WHAT YOU HAVE TO DO
Would you output all the data exactly as it stands?

───── EXTRACTED DATA

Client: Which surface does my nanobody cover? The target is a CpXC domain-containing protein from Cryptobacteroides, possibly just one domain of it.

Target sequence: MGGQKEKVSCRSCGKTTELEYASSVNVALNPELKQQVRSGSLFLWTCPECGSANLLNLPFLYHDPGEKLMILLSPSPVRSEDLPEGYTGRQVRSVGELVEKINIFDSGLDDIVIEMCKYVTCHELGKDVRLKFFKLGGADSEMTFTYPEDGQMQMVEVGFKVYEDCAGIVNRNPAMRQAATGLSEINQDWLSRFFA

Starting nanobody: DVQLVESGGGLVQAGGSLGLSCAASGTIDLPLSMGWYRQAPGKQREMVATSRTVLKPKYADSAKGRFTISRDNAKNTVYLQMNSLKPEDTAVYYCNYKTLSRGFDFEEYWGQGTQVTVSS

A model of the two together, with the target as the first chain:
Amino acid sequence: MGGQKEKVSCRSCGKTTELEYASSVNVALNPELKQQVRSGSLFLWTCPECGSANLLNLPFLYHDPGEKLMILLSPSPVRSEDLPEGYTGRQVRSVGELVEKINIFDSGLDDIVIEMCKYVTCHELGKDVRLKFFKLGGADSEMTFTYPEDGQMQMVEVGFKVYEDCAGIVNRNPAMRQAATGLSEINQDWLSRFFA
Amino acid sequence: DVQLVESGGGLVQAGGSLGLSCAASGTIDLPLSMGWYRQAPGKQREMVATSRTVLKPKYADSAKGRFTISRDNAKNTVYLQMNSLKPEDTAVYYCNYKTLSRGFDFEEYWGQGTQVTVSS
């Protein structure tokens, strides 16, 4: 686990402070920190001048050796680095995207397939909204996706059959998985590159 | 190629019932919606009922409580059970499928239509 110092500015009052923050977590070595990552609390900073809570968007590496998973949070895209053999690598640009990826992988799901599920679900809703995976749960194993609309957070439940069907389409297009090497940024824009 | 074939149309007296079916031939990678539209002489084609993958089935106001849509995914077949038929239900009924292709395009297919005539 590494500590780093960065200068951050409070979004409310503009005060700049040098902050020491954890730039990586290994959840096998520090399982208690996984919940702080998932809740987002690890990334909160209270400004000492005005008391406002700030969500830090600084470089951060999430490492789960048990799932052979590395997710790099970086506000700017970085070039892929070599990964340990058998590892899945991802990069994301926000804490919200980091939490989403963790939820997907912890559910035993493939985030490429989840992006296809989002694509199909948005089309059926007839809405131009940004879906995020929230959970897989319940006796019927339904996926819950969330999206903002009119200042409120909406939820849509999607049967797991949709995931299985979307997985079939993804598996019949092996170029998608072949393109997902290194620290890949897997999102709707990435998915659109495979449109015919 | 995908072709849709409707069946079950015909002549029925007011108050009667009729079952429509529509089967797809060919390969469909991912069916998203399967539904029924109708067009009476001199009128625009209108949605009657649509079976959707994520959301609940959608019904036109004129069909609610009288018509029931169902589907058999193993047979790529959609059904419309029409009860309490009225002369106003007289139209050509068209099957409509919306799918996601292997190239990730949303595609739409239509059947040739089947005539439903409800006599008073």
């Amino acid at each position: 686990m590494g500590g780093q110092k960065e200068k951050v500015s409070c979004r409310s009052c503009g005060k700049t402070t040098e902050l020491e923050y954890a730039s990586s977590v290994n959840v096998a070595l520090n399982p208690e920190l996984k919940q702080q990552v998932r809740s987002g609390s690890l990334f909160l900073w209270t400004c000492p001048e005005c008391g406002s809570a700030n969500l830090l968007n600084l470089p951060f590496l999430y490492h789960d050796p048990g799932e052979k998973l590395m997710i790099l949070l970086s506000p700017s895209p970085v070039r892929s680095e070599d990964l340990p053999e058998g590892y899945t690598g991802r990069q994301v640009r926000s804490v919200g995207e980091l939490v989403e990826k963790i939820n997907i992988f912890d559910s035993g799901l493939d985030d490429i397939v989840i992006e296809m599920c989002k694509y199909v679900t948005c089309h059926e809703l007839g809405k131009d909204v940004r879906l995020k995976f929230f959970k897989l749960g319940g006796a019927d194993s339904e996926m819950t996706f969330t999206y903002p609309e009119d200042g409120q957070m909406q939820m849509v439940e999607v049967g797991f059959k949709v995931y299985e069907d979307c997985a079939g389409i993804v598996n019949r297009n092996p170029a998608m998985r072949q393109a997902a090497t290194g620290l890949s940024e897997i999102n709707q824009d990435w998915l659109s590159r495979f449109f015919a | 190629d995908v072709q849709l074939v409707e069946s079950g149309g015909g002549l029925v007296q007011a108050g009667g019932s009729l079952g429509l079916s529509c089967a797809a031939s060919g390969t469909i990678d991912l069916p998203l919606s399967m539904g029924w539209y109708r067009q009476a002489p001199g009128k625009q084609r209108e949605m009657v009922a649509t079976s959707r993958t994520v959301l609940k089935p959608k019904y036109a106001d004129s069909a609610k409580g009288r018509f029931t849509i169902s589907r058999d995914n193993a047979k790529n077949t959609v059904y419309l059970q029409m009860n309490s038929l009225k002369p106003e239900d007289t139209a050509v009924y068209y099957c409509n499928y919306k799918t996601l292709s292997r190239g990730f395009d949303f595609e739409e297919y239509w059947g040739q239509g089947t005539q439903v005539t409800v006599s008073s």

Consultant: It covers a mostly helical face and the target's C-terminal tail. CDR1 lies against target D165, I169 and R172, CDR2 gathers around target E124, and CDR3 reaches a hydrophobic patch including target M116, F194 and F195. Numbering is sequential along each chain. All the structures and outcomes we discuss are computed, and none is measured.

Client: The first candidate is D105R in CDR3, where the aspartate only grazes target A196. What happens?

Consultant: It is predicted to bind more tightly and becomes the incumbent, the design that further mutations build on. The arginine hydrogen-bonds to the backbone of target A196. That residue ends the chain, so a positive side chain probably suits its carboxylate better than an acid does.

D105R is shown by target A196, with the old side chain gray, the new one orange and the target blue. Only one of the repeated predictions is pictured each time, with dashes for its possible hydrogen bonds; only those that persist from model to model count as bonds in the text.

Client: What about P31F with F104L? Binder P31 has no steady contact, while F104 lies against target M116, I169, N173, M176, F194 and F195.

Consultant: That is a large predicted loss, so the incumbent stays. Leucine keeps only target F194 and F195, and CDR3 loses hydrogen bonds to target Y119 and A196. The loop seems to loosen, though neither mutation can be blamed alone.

──────────

ANSWER AREA
Client: Which surface does my nanobody cover? The target is a CpXC domain-containing protein from Cryptobacteroides, possibly just one domain of it.

Target sequence: MGGQKEKVSCRSCGKTTELEYASSVNVALNPELKQQVRSGSLFLWTCPECGSANLLNLPFLYHDPGEKLMILLSPSPVRSEDLPEGYTGRQVRSVGELVEKINIFDSGLDDIVIEMCKYVTCHELGKDVRLKFFKLGGADSEMTFTYPEDGQMQMVEVGFKVYEDCAGIVNRNPAMRQAATGLSEINQDWLSRFFA

Starting nanobody: DVQLVESGGGLVQAGGSLGLSCAASGTIDLPLSMGWYRQAPGKQREMVATSRTVLKPKYADSAKGRFTISRDNAKNTVYLQMNSLKPEDTAVYYCNYKTLSRGFDFEEYWGQGTQVTVSS

A model of the two together, with the target as the first chain:
Amino acid sequence: MGGQKEKVSCRSCGKTTELEYASSVNVALNPELKQQVRSGSLFLWTCPECGSANLLNLPFLYHDPGEKLMILLSPSPVRSEDLPEGYTGRQVRSVGELVEKINIFDSGLDDIVIEMCKYVTCHELGKDVRLKFFKLGGADSEMTFTYPEDGQMQMVEVGFKVYEDCAGIVNRNPAMRQAATGLSEINQDWLSRFFA
Amino acid sequence: DVQLVESGGGLVQAGGSLGLSCAASGTIDLPLSMGWYRQAPGKQREMVATSRTVLKPKYADSAKGRFTISRDNAKNTVYLQMNSLKPEDTAVYYCNYKTLSRGFDFEEYWGQGTQVTVSS
């Protein structure tokens, strides 16, 4: 686990402070920190001048050796680095995207397939909204996706059959998985590159 | 190629019932919606009922409580059970499928239509 110092500015009052923050977590070595990552609390900073809570968007590496998973949070895209053999690598640009990826992988799901599920679900809703995976749960194993609309957070439940069907389409297009090497940024824009 | 074939149309007296079916031939990678539209002489084609993958089935106001849509995914077949038929239900009924292709395009297919005539 590494500590780093960065200068951050409070979004409310503009005060700049040098902050020491954890730039990586290994959840096998520090399982208690996984919940702080998932809740987002690890990334909160209270400004000492005005008391406002700030969500830090600084470089951060999430490492789960048990799932052979590395997710790099970086506000700017970085070039892929070599990964340990058998590892899945991802990069994301926000804490919200980091939490989403963790939820997907912890559910035993493939985030490429989840992006296809989002694509199909948005089309059926007839809405131009940004879906995020929230959970897989319940006796019927339904996926819950969330999206903002009119200042409120909406939820849509999607049967797991949709995931299985979307997985079939993804598996019949092996170029998608072949393109997902290194620290890949897997999102709707990435998915659109495979449109015919 | 995908072709849709409707069946079950015909002549029925007011108050009667009729079952429509529509089967797809060919390969469909991912069916998203399967539904029924109708067009009476001199009128625009209108949605009657649509079976959707994520959301609940959608019904036109004129069909609610009288018509029931169902589907058999193993047979790529959609059904419309029409009860309490009225002369106003007289139209050509068209099957409509919306799918996601292997190239990730949303595609739409239509059947040739089947005539439903409800006599008073």
């Amino acid at each position: 686990m590494g500590g780093q110092k960065e200068k951050v500015s409070c979004r409310s009052c503009g005060k700049t402070t040098e902050l020491e923050y954890a730039s990586s977590v290994n959840v096998a070595l520090n399982p208690e920190l996984k919940q702080q990552v998932r809740s987002g609390s690890l990334f909160l900073w209270t400004c000492p001048e005005c008391g406002s809570a700030n969500l830090l968007n600084l470089p951060f590496l999430y490492h789960d050796p048990g799932e052979k998973l590395m997710i790099l949070l970086s506000p700017s895209p970085v070039r892929s680095e070599d990964l340990p053999e058998g590892y899945t690598g991802r990069q994301v640009r926000s804490v919200g995207e980091l939490v989403e990826k963790i939820n997907i992988f912890d559910s035993g799901l493939d985030d490429i397939v989840i992006e296809m599920c989002k694509y199909v679900t948005c089309h059926e809703l007839g809405k131009d909204v940004r879906l995020k995976f929230f959970k897989l749960g319940g006796a019927d194993s339904e996926m819950t996706f969330t999206y903002p609309e009119d200042g409120q957070m909406q939820m849509v439940e999607v049967g797991f059959k949709v995931y299985e069907d979307c997985a079939g389409i993804v598996n019949r297009n092996p170029a998608m998985r072949q393109a997902a090497t290194g620290l890949s940024e897997i999102n709707q824009d990435w998915l659109s590159r495979f449109f015919a | 190629d995908v072709q849709l074939v409707e069946s079950g149309g015909g002549l029925v007296q007011a108050g009667g019932s009729l079952g429509l079916s529509c089967a797809a031939s060919g390969t469909i990678d991912l069916p998203l919606s399967m539904g029924w539209y109708r067009q009476a002489p001199g009128k625009q084609r209108e949605m009657v009922a649509t079976s959707r993958t994520v959301l609940k089935p959608k019904y036109a106001d004129s069909a609610k409580g009288r018509f029931t849509i169902s589907r058999d995914n193993a047979k790529n077949t959609v059904y419309l059970q029409m009860n309490s038929l009225k002369p106003e239900d007289t139209a050509v009924y068209y099957c409509n499928y919306k799918t996601l292709s292997r190239g990730f395009d949303f595609e739409e297919y239509w059947g040739q239509g089947t005539q439903v005539t409800v006599s008073s």

Consultant: It covers a mostly helical face and the target's C-terminal tail. CDR1 lies against target D165, I169 and R172, CDR2 gathers around target E124, and CDR3 reaches a hydrophobic patch including target M116, F194 and F195. Numbering is sequential along each chain. All the structures and outcomes we discuss are computed, and none is measured.

Client: The first candidate is D105R in CDR3, where the aspartate only grazes target A196. What happens?

Consultant: It is predicted to bind more tightly and becomes the incumbent, the design that further mutations build on. The arginine hydrogen-bonds to the backbone of target A196. That residue ends the chain, so a positive side chain probably suits its carboxylate better than an acid does.

D105R is shown by target A196, with the old side chain gray, the new one orange and the target blue. Only one of the repeated predictions is pictured each time, with dashes for its possible hydrogen bonds; only those that persist from model to model count as bonds in the text.

Client: What about P31F with F104L? Binder P31 has no steady contact, while F104 lies against target M116, I169, N173, M176, F194 and F195.

Consultant: That is a large predicted loss, so the incumbent stays. Leucine keeps only target F194 and F195, and CDR3 loses hydrogen bonds to target Y119 and A196. The loop seems to loosen, though neither mutation can be blamed alone.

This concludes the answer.